-- Opening Marker --
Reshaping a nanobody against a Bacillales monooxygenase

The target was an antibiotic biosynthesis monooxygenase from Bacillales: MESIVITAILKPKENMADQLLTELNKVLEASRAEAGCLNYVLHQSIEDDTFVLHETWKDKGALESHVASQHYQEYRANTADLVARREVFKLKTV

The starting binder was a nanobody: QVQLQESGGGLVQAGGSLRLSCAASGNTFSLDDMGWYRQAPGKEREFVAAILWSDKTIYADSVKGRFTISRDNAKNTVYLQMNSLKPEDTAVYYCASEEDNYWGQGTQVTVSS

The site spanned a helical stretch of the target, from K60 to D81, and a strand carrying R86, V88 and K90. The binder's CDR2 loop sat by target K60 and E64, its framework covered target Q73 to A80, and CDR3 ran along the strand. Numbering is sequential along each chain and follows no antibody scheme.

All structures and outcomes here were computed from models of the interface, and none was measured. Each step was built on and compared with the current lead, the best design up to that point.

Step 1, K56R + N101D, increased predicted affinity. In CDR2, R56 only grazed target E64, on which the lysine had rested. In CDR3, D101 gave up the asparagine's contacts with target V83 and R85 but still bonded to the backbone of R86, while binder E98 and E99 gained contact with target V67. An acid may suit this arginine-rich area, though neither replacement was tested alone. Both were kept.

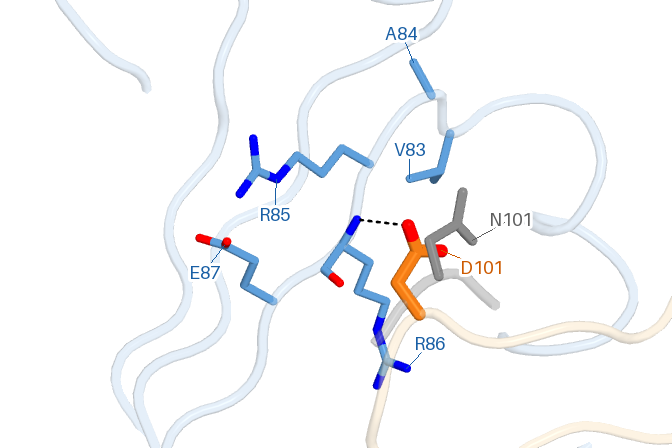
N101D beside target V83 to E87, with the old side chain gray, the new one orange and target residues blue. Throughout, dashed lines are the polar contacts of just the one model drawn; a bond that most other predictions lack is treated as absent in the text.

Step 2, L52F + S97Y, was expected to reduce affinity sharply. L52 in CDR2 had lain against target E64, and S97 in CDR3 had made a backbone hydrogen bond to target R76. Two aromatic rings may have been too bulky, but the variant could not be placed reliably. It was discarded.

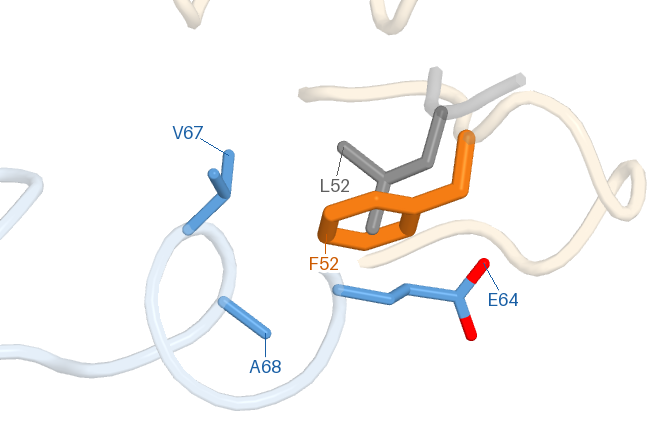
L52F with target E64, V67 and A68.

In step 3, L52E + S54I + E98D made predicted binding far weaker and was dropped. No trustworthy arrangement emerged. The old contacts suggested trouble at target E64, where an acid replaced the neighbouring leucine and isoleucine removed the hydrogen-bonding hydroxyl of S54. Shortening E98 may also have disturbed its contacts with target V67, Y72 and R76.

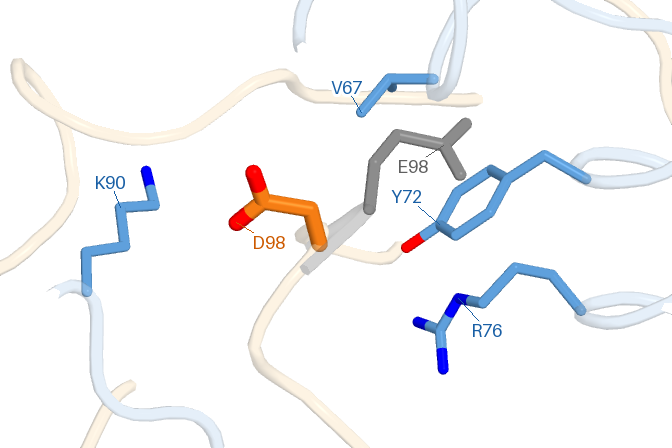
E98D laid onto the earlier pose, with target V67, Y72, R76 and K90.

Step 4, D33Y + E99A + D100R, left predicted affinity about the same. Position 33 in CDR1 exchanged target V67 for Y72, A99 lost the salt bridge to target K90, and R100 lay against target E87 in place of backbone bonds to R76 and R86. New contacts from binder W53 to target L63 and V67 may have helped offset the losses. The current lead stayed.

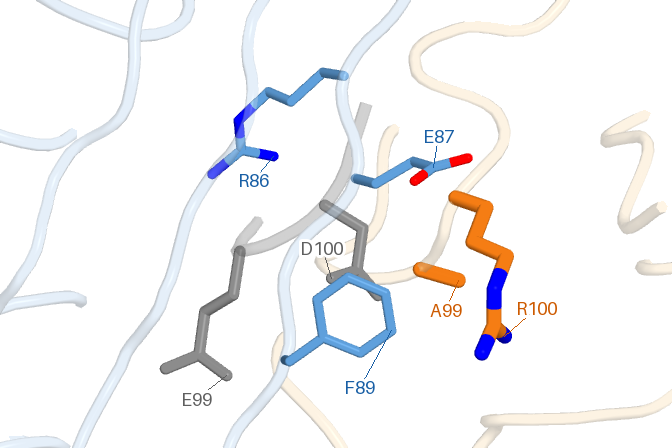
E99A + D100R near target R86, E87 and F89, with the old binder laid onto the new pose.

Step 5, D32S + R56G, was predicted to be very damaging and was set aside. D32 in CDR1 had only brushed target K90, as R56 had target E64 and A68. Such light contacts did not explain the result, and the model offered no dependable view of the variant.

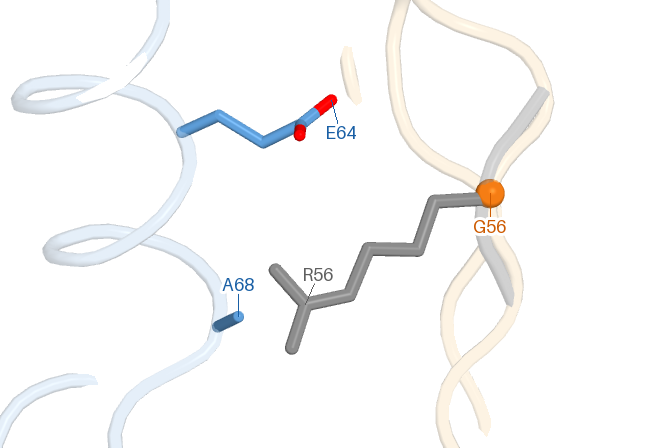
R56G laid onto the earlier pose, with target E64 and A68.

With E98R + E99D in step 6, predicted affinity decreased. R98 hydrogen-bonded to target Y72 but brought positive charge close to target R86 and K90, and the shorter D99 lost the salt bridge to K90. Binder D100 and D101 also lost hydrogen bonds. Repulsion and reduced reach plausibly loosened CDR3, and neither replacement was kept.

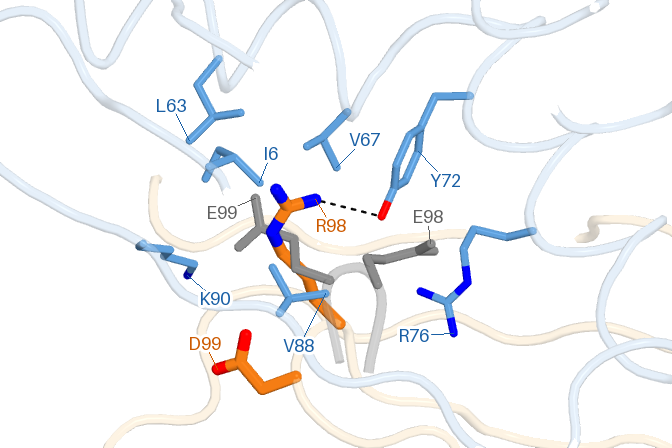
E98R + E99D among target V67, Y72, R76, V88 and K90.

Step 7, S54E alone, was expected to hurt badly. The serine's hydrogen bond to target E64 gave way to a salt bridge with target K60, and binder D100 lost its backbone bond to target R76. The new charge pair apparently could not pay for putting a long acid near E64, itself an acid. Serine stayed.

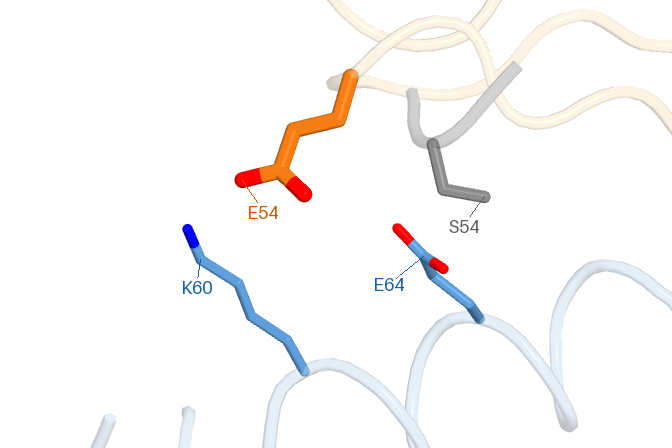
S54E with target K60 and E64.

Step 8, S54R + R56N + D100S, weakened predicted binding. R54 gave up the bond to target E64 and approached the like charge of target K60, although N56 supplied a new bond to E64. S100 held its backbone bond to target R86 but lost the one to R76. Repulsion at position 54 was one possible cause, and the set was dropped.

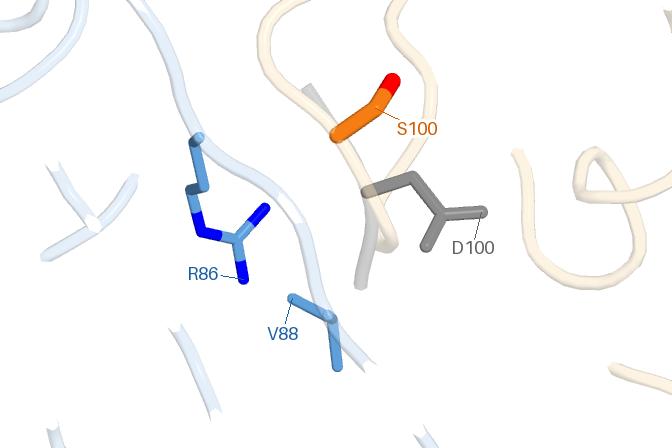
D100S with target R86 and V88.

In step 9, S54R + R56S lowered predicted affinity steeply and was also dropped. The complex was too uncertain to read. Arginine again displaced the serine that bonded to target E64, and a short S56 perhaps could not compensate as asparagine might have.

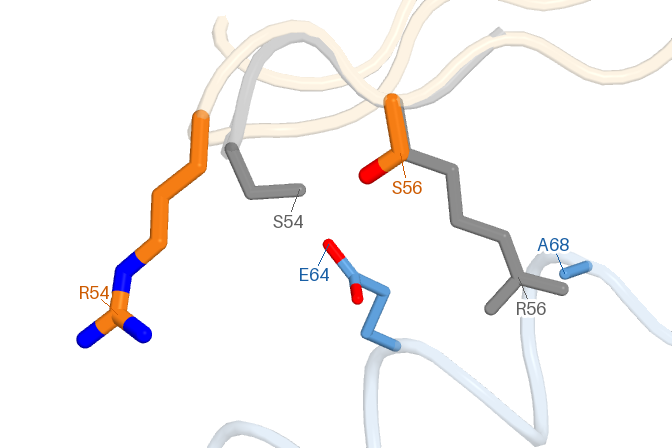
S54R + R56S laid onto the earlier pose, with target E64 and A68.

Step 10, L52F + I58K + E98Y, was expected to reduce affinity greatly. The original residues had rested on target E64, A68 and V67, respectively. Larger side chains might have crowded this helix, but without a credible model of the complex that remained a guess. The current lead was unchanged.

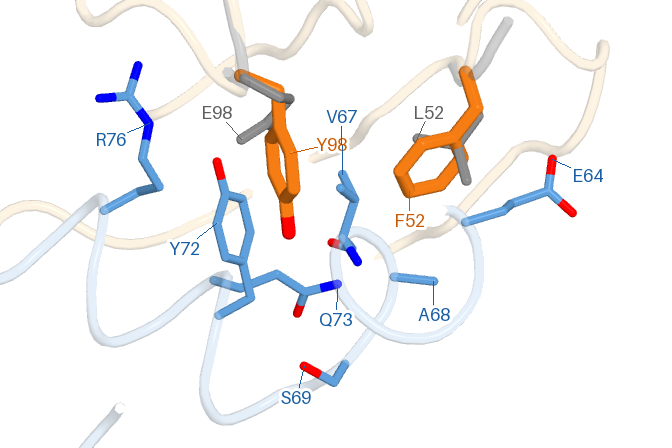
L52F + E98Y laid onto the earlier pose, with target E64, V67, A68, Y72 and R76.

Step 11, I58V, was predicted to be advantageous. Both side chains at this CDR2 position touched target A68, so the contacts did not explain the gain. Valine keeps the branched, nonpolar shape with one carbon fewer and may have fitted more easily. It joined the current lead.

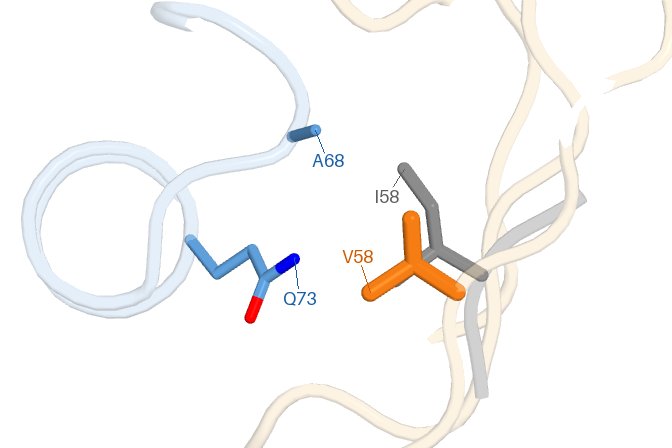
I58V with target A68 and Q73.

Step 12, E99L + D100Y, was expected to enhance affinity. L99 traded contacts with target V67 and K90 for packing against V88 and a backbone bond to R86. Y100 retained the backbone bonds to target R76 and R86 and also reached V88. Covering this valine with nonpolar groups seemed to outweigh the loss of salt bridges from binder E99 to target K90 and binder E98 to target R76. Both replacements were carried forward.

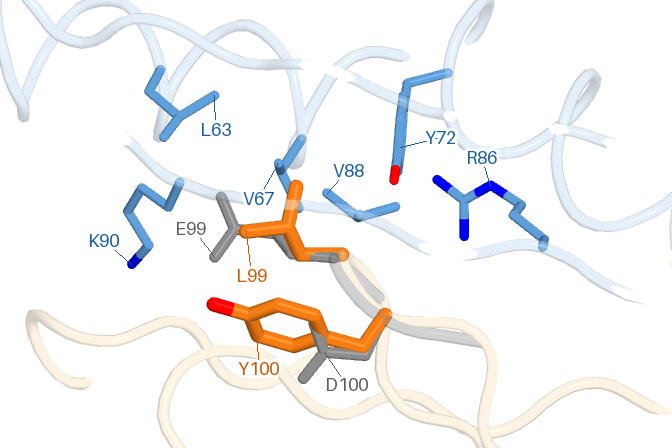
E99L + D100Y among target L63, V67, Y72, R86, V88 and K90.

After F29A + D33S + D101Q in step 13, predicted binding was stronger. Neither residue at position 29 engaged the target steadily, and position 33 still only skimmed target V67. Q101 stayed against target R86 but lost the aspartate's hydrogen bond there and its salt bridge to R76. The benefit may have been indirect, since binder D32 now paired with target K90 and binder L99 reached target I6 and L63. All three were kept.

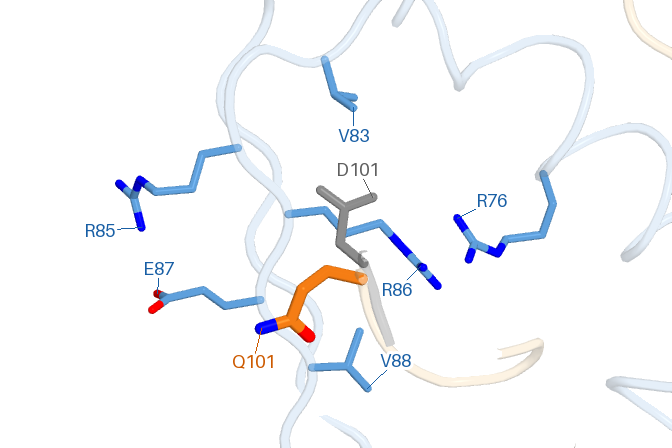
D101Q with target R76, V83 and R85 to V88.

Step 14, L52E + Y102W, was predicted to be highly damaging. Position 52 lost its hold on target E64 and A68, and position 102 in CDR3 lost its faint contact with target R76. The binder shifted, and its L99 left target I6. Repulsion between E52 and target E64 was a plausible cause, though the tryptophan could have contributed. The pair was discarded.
-- Closing Marker --
** REQUIRED ACTION **
Type the entries above out again exactly, with no pictures.

** EXPECTED ANSWER **
Reshaping a nanobody against a Bacillales monooxygenase

The target was an antibiotic biosynthesis monooxygenase from Bacillales: MESIVITAILKPKENMADQLLTELNKVLEASRAEAGCLNYVLHQSIEDDTFVLHETWKDKGALESHVASQHYQEYRANTADLVARREVFKLKTV

The starting binder was a nanobody: QVQLQESGGGLVQAGGSLRLSCAASGNTFSLDDMGWYRQAPGKEREFVAAILWSDKTIYADSVKGRFTISRDNAKNTVYLQMNSLKPEDTAVYYCASEEDNYWGQGTQVTVSS

The site spanned a helical stretch of the target, from K60 to D81, and a strand carrying R86, V88 and K90. The binder's CDR2 loop sat by target K60 and E64, its framework covered target Q73 to A80, and CDR3 ran along the strand. Numbering is sequential along each chain and follows no antibody scheme.

All structures and outcomes here were computed from models of the interface, and none was measured. Each step was built on and compared with the current lead, the best design up to that point.

Step 1, K56R + N101D, increased predicted affinity. In CDR2, R56 only grazed target E64, on which the lysine had rested. In CDR3, D101 gave up the asparagine's contacts with target V83 and R85 but still bonded to the backbone of R86, while binder E98 and E99 gained contact with target V67. An acid may suit this arginine-rich area, though neither replacement was tested alone. Both were kept.

N101D beside target V83 to E87, with the old side chain gray, the new one orange and target residues blue. Throughout, dashed lines are the polar contacts of just the one model drawn; a bond that most other predictions lack is treated as absent in the text.

Step 2, L52F + S97Y, was expected to reduce affinity sharply. L52 in CDR2 had lain against target E64, and S97 in CDR3 had made a backbone hydrogen bond to target R76. Two aromatic rings may have been too bulky, but the variant could not be placed reliably. It was discarded.

L52F with target E64, V67 and A68.

In step 3, L52E + S54I + E98D made predicted binding far weaker and was dropped. No trustworthy arrangement emerged. The old contacts suggested trouble at target E64, where an acid replaced the neighbouring leucine and isoleucine removed the hydrogen-bonding hydroxyl of S54. Shortening E98 may also have disturbed its contacts with target V67, Y72 and R76.

E98D laid onto the earlier pose, with target V67, Y72, R76 and K90.

Step 4, D33Y + E99A + D100R, left predicted affinity about the same. Position 33 in CDR1 exchanged target V67 for Y72, A99 lost the salt bridge to target K90, and R100 lay against target E87 in place of backbone bonds to R76 and R86. New contacts from binder W53 to target L63 and V67 may have helped offset the losses. The current lead stayed.

E99A + D100R near target R86, E87 and F89, with the old binder laid onto the new pose.

Step 5, D32S + R56G, was predicted to be very damaging and was set aside. D32 in CDR1 had only brushed target K90, as R56 had target E64 and A68. Such light contacts did not explain the result, and the model offered no dependable view of the variant.

R56G laid onto the earlier pose, with target E64 and A68.

With E98R + E99D in step 6, predicted affinity decreased. R98 hydrogen-bonded to target Y72 but brought positive charge close to target R86 and K90, and the shorter D99 lost the salt bridge to K90. Binder D100 and D101 also lost hydrogen bonds. Repulsion and reduced reach plausibly loosened CDR3, and neither replacement was kept.

E98R + E99D among target V67, Y72, R76, V88 and K90.

Step 7, S54E alone, was expected to hurt badly. The serine's hydrogen bond to target E64 gave way to a salt bridge with target K60, and binder D100 lost its backbone bond to target R76. The new charge pair apparently could not pay for putting a long acid near E64, itself an acid. Serine stayed.

S54E with target K60 and E64.

Step 8, S54R + R56N + D100S, weakened predicted binding. R54 gave up the bond to target E64 and approached the like charge of target K60, although N56 supplied a new bond to E64. S100 held its backbone bond to target R86 but lost the one to R76. Repulsion at position 54 was one possible cause, and the set was dropped.

D100S with target R86 and V88.

In step 9, S54R + R56S lowered predicted affinity steeply and was also dropped. The complex was too uncertain to read. Arginine again displaced the serine that bonded to target E64, and a short S56 perhaps could not compensate as asparagine might have.

S54R + R56S laid onto the earlier pose, with target E64 and A68.

Step 10, L52F + I58K + E98Y, was expected to reduce affinity greatly. The original residues had rested on target E64, A68 and V67, respectively. Larger side chains might have crowded this helix, but without a credible model of the complex that remained a guess. The current lead was unchanged.

L52F + E98Y laid onto the earlier pose, with target E64, V67, A68, Y72 and R76.

Step 11, I58V, was predicted to be advantageous. Both side chains at this CDR2 position touched target A68, so the contacts did not explain the gain. Valine keeps the branched, nonpolar shape with one carbon fewer and may have fitted more easily. It joined the current lead.

I58V with target A68 and Q73.

Step 12, E99L + D100Y, was expected to enhance affinity. L99 traded contacts with target V67 and K90 for packing against V88 and a backbone bond to R86. Y100 retained the backbone bonds to target R76 and R86 and also reached V88. Covering this valine with nonpolar groups seemed to outweigh the loss of salt bridges from binder E99 to target K90 and binder E98 to target R76. Both replacements were carried forward.

E99L + D100Y among target L63, V67, Y72, R86, V88 and K90.

After F29A + D33S + D101Q in step 13, predicted binding was stronger. Neither residue at position 29 engaged the target steadily, and position 33 still only skimmed target V67. Q101 stayed against target R86 but lost the aspartate's hydrogen bond there and its salt bridge to R76. The benefit may have been indirect, since binder D32 now paired with target K90 and binder L99 reached target I6 and L63. All three were kept.

D101Q with target R76, V83 and R85 to V88.

Step 14, L52E + Y102W, was predicted to be highly damaging. Position 52 lost its hold on target E64 and A68, and position 102 in CDR3 lost its faint contact with target R76. The binder shifted, and its L99 left target I6. Repulsion between E52 and target E64 was a plausible cause, though the tryptophan could have contributed. The pair was discarded.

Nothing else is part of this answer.